Sector: Consumer staples
AI Verdict
COKE trades at 20.3x earnings, which is fair for a stable bottler with locked-in territory rights, but you're paying up for reliability rather than high growth.
Competitive Moat
Coca-Cola Consolidated is the largest independent Coca-Cola bottler in the U.S., controlling exclusive distribution rights across key Southeastern and Midwestern territories.
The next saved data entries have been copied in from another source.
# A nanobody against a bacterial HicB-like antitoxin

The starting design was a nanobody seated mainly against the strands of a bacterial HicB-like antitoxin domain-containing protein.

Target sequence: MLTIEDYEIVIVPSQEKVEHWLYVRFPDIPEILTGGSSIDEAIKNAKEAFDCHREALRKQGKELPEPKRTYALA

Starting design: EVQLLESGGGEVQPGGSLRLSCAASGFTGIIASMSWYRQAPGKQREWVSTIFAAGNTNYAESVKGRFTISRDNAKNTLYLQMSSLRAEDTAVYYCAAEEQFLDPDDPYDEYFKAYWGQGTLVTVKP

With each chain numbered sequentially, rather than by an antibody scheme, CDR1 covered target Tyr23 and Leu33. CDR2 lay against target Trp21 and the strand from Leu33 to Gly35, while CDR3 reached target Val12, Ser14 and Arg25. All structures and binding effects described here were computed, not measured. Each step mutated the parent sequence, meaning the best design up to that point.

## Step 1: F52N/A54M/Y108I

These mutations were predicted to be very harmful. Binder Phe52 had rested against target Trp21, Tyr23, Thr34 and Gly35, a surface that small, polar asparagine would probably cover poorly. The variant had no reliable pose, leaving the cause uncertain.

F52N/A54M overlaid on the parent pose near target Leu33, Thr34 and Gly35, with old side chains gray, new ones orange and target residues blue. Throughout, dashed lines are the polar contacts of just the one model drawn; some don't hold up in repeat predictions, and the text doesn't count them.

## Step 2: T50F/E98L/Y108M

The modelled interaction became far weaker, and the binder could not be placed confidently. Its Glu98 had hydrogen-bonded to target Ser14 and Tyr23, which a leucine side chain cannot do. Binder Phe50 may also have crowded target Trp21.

Its defensibility comes from long-term bottling contracts and entrenched logistics infrastructure that new entrants can't easily replicate.
Summary
COKE stands out for its exclusive bottling and distribution rights, locking in a stable regional beverage monopoly.
Where It Stands
COKE delivered 4.8% revenue growth with a trailing P/E of 20.3x, which is slightly above the consumer staples median of 20x and signals a modest premium for its steady performance.
Key Metrics
- Trailing P/E: 20.3x
- Revenue Growth: +0.0%
- Dividend Yield: 0.01%
- 52-Week High: $219.65
- 52-Week Low: $105.21
Analyst Consensus
0 Buy · 3 Hold · 3 Sell (6 analysts)
Bull Case
With a 20.3x P/E and 4.8% revenue growth, investors are getting predictable cash flows from a business with near-monopoly territory rights.
Bear Case
At 20.3x earnings, any slowdown below the current 4.8% growth could drive the P/E down to the sector median, risking a 1–2x multiple compression and potential capital loss.
Catalyst to Watch
Watch for contract renewals or territory expansions—any change in bottling agreements could materially affect COKE’s defensibility and growth.